C 3e aboriginal gardeners C 3f Aboriginal Dancers

Purportedly the crew of the story had difficulty finding a Chinese Dragon Dancing team and ended up locating the dragon dancers at a local Chinese restaurant! However when you look at the actors listed as Chinese Surgeons (Chinese Dragon Dancers) in the DWAS Production file, most of them have had decent careers so I'd question how accurate the claim is .... unless the Dragon Dancers aren't the same personnel as the surgeons.

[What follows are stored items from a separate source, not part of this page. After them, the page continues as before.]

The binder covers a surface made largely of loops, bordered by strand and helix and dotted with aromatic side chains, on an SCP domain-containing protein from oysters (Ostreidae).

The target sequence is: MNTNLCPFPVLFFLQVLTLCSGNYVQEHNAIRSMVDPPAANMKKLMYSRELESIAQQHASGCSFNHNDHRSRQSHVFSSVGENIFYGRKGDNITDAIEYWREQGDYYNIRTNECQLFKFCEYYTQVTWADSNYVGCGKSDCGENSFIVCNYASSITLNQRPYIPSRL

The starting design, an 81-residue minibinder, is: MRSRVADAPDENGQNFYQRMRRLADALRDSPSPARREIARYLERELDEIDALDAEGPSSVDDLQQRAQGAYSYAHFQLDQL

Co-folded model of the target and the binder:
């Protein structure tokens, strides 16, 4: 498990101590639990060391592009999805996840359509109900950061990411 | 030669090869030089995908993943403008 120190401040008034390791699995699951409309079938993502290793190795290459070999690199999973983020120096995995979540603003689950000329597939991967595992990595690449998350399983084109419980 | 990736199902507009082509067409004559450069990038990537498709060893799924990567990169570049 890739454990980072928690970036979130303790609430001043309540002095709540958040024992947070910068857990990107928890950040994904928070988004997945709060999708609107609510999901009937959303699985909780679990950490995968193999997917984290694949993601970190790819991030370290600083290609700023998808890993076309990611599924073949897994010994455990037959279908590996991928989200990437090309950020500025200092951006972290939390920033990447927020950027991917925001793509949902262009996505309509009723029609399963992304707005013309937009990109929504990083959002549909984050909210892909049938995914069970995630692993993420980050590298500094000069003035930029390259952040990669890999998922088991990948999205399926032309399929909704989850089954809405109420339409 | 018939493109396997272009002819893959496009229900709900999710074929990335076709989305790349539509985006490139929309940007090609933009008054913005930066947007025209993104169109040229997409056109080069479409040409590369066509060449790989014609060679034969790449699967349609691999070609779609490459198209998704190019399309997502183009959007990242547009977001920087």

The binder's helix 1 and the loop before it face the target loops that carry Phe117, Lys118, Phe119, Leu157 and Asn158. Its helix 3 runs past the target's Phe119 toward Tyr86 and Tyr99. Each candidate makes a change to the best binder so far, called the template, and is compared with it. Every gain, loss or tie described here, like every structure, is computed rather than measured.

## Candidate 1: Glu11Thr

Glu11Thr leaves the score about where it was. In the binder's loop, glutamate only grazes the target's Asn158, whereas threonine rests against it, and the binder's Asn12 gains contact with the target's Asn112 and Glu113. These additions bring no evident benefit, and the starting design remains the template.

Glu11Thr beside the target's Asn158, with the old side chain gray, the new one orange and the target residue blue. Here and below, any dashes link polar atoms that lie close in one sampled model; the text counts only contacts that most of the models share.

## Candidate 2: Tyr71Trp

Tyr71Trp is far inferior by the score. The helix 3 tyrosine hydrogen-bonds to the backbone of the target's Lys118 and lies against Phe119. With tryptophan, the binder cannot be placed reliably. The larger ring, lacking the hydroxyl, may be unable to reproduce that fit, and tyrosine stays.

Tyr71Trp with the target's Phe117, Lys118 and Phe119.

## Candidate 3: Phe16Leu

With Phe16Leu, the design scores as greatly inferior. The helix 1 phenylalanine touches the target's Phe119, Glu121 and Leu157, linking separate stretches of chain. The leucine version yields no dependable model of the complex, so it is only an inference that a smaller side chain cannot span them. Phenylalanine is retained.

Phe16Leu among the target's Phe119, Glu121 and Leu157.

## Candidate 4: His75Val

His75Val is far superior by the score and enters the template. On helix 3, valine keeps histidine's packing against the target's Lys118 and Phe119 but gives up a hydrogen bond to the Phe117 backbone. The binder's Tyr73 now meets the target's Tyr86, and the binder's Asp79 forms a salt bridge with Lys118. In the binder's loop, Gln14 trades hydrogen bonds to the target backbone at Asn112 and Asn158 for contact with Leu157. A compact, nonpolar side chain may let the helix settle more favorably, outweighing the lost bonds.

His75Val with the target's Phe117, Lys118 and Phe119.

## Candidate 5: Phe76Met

Chief among the Chinese actors is Eiji Kusuhara who will appear in Star Wars Return of the Jedi as Lieutenant Telsij of Grey Squadron. He's in Tenko as Lt., later Captain, Sato and appears in A Very Peculiar Practice as a Japanese in Contact Tracer and The Hit List. He's also in Drop the Dead Donkey as Takuguru and the remake of Randall & Hopkirk (Deceased) as Goto in O Happy Isle.

Chua Kahjoo returns as a Stuntman/Chinese Guest 2 in Enlightenment and can be seen in The Professionals as Choy in Need to Know.

C 3g Chinese c 3h Dragons

Kay Tong Lim was in Tenko as a Soldier, then a Chinese Policeman and finally as the Bandit Leader in the reunion movie.

Philip Tan appears in Indiana Jones and the Temple of Doom as the Chief Henchman, Batman as a Goon, and SeaQuest 2032 as a Commando in Nothing But the Truth leaving Yat Wong as the only one of the Chinamen I've not seen in anything else.